[Data excerpts]
____
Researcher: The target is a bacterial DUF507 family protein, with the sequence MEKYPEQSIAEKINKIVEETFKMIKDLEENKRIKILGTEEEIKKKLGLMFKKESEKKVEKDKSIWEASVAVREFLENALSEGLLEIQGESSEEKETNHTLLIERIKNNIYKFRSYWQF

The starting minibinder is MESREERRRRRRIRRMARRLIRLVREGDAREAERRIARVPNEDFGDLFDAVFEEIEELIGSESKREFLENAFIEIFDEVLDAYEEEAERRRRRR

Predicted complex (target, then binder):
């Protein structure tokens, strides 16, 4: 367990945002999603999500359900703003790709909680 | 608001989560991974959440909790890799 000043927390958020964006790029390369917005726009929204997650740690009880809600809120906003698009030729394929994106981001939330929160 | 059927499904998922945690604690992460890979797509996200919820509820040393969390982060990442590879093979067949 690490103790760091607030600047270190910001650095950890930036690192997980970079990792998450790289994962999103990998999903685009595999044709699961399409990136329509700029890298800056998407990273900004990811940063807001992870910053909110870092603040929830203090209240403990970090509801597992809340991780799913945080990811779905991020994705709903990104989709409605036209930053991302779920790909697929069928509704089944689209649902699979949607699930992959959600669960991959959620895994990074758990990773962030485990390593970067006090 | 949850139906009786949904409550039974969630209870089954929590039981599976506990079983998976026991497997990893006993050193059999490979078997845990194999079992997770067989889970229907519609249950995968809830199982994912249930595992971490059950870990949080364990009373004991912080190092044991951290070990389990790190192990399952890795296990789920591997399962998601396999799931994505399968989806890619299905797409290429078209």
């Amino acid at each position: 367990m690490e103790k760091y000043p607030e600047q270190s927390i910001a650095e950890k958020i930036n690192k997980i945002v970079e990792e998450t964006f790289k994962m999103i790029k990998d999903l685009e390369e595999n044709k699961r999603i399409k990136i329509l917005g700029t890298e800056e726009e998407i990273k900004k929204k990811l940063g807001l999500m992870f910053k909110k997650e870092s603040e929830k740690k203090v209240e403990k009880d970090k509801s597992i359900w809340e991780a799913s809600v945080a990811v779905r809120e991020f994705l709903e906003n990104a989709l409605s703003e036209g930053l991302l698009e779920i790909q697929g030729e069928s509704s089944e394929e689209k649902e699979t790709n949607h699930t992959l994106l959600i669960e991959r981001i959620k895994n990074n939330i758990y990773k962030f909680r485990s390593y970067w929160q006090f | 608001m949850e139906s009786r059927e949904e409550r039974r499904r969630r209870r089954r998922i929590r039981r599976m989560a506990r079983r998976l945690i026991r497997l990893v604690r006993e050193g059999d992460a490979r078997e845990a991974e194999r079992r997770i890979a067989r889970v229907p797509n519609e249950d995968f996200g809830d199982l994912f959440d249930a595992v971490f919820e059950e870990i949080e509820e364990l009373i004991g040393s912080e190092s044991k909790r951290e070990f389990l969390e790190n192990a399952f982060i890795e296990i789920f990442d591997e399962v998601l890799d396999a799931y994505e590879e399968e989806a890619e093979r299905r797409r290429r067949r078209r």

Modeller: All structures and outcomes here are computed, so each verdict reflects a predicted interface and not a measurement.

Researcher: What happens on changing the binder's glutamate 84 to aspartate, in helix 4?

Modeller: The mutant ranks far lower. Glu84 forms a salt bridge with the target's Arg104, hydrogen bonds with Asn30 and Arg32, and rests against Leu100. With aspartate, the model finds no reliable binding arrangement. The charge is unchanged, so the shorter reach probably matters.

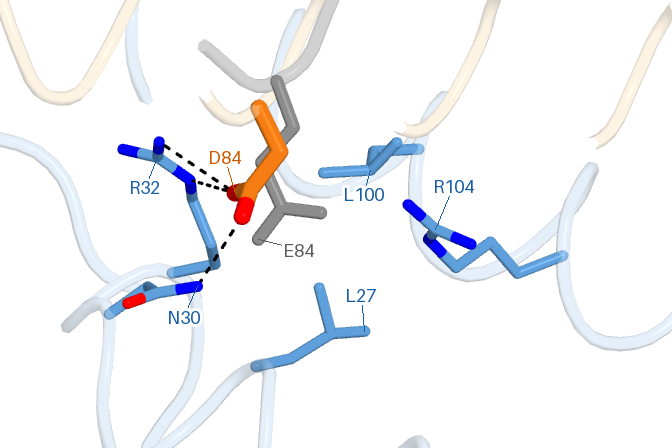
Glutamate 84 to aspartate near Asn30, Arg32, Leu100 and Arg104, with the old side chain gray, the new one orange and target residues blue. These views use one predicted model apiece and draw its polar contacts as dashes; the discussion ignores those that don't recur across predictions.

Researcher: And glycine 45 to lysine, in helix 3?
____
● **What to produce**:
The lines needed are the ones from the first line of the entries through the line that contains "Predicted complex (target, then", given again without any change.

● **Written reply**:
Researcher: The target is a bacterial DUF507 family protein, with the sequence MEKYPEQSIAEKINKIVEETFKMIKDLEENKRIKILGTEEEIKKKLGLMFKKESEKKVEKDKSIWEASVAVREFLENALSEGLLEIQGESSEEKETNHTLLIERIKNNIYKFRSYWQF

The starting minibinder is MESREERRRRRRIRRMARRLIRLVREGDAREAERRIARVPNEDFGDLFDAVFEEIEELIGSESKREFLENAFIEIFDEVLDAYEEEAERRRRRR

Predicted complex (target, then binder):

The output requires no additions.